Your assignment:
Your response needs to be the data below, retyped exactly.
START Data records
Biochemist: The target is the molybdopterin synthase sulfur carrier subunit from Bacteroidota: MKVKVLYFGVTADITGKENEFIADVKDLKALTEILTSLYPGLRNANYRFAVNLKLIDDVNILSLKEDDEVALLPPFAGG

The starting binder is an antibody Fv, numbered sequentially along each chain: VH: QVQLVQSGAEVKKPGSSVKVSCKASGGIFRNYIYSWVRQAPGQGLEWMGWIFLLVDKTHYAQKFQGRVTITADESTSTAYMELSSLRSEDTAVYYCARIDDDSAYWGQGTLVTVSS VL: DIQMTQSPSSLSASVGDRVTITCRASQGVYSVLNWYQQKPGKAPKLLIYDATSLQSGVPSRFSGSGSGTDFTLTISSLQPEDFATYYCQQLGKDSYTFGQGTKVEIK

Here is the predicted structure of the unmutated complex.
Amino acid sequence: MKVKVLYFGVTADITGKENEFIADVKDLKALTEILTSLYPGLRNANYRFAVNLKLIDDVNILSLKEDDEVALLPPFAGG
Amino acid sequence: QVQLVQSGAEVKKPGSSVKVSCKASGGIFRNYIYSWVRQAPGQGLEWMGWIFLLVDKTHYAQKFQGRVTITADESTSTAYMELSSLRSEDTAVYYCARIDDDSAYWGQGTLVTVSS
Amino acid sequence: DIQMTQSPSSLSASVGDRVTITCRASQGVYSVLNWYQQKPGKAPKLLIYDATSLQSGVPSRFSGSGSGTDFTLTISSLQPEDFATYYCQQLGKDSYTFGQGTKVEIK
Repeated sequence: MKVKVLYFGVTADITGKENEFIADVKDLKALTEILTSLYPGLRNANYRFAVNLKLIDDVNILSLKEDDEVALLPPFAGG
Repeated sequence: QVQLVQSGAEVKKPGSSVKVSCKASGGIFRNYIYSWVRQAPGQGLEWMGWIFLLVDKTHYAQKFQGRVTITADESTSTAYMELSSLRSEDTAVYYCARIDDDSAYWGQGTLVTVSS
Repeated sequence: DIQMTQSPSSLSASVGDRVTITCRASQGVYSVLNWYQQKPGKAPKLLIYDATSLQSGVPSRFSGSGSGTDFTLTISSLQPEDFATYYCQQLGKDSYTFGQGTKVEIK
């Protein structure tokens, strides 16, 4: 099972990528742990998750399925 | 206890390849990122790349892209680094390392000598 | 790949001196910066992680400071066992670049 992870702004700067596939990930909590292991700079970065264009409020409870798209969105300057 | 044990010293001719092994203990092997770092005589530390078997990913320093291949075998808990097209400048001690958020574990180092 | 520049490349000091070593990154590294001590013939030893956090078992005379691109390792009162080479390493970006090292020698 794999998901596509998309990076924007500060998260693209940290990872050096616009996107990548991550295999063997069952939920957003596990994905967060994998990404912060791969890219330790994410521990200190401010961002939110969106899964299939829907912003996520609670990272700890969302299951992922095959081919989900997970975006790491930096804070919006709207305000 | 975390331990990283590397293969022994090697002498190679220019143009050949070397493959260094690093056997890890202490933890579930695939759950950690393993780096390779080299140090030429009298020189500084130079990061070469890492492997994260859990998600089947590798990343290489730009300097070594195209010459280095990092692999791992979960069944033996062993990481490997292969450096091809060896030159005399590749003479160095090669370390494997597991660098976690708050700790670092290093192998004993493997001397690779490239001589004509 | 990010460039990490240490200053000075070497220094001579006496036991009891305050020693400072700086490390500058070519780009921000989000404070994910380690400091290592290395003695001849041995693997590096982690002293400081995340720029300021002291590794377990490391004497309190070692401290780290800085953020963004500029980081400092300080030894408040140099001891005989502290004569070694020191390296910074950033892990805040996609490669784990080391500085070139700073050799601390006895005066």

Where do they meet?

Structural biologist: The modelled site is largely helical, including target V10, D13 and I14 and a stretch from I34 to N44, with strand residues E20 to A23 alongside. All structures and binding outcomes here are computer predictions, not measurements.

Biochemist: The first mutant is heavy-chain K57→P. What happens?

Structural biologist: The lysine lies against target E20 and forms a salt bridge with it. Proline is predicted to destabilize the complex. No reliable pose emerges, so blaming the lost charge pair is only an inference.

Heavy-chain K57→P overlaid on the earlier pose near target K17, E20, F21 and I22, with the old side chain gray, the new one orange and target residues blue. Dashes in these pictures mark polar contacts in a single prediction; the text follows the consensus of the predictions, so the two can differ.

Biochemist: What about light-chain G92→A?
END Data records
Your response:
Biochemist: The target is the molybdopterin synthase sulfur carrier subunit from Bacteroidota: MKVKVLYFGVTADITGKENEFIADVKDLKALTEILTSLYPGLRNANYRFAVNLKLIDDVNILSLKEDDEVALLPPFAGG

The starting binder is an antibody Fv, numbered sequentially along each chain: VH: QVQLVQSGAEVKKPGSSVKVSCKASGGIFRNYIYSWVRQAPGQGLEWMGWIFLLVDKTHYAQKFQGRVTITADESTSTAYMELSSLRSEDTAVYYCARIDDDSAYWGQGTLVTVSS VL: DIQMTQSPSSLSASVGDRVTITCRASQGVYSVLNWYQQKPGKAPKLLIYDATSLQSGVPSRFSGSGSGTDFTLTISSLQPEDFATYYCQQLGKDSYTFGQGTKVEIK

Here is the predicted structure of the unmutated complex.
Amino acid sequence: MKVKVLYFGVTADITGKENEFIADVKDLKALTEILTSLYPGLRNANYRFAVNLKLIDDVNILSLKEDDEVALLPPFAGG
Amino acid sequence: QVQLVQSGAEVKKPGSSVKVSCKASGGIFRNYIYSWVRQAPGQGLEWMGWIFLLVDKTHYAQKFQGRVTITADESTSTAYMELSSLRSEDTAVYYCARIDDDSAYWGQGTLVTVSS
Amino acid sequence: DIQMTQSPSSLSASVGDRVTITCRASQGVYSVLNWYQQKPGKAPKLLIYDATSLQSGVPSRFSGSGSGTDFTLTISSLQPEDFATYYCQQLGKDSYTFGQGTKVEIK
Repeated sequence: MKVKVLYFGVTADITGKENEFIADVKDLKALTEILTSLYPGLRNANYRFAVNLKLIDDVNILSLKEDDEVALLPPFAGG
Repeated sequence: QVQLVQSGAEVKKPGSSVKVSCKASGGIFRNYIYSWVRQAPGQGLEWMGWIFLLVDKTHYAQKFQGRVTITADESTSTAYMELSSLRSEDTAVYYCARIDDDSAYWGQGTLVTVSS
Repeated sequence: DIQMTQSPSSLSASVGDRVTITCRASQGVYSVLNWYQQKPGKAPKLLIYDATSLQSGVPSRFSGSGSGTDFTLTISSLQPEDFATYYCQQLGKDSYTFGQGTKVEIK
């Protein structure tokens, strides 16, 4: 099972990528742990998750399925 | 206890390849990122790349892209680094390392000598 | 790949001196910066992680400071066992670049 992870702004700067596939990930909590292991700079970065264009409020409870798209969105300057 | 044990010293001719092994203990092997770092005589530390078997990913320093291949075998808990097209400048001690958020574990180092 | 520049490349000091070593990154590294001590013939030893956090078992005379691109390792009162080479390493970006090292020698 794999998901596509998309990076924007500060998260693209940290990872050096616009996107990548991550295999063997069952939920957003596990994905967060994998990404912060791969890219330790994410521990200190401010961002939110969106899964299939829907912003996520609670990272700890969302299951992922095959081919989900997970975006790491930096804070919006709207305000 | 975390331990990283590397293969022994090697002498190679220019143009050949070397493959260094690093056997890890202490933890579930695939759950950690393993780096390779080299140090030429009298020189500084130079990061070469890492492997994260859990998600089947590798990343290489730009300097070594195209010459280095990092692999791992979960069944033996062993990481490997292969450096091809060896030159005399590749003479160095090669370390494997597991660098976690708050700790670092290093192998004993493997001397690779490239001589004509 | 990010460039990490240490200053000075070497220094001579006496036991009891305050020693400072700086490390500058070519780009921000989000404070994910380690400091290592290395003695001849041995693997590096982690002293400081995340720029300021002291590794377990490391004497309190070692401290780290800085953020963004500029980081400092300080030894408040140099001891005989502290004569070694020191390296910074950033892990805040996609490669784990080391500085070139700073050799601390006895005066």

Where do they meet?

Structural biologist: The modelled site is largely helical, including target V10, D13 and I14 and a stretch from I34 to N44, with strand residues E20 to A23 alongside. All structures and binding outcomes here are computer predictions, not measurements.

Biochemist: The first mutant is heavy-chain K57→P. What happens?

Structural biologist: The lysine lies against target E20 and forms a salt bridge with it. Proline is predicted to destabilize the complex. No reliable pose emerges, so blaming the lost charge pair is only an inference.

Heavy-chain K57→P overlaid on the earlier pose near target K17, E20, F21 and I22, with the old side chain gray, the new one orange and target residues blue. Dashes in these pictures mark polar contacts in a single prediction; the text follows the consensus of the predictions, so the two can differ.

Biochemist: What about light-chain G92→A?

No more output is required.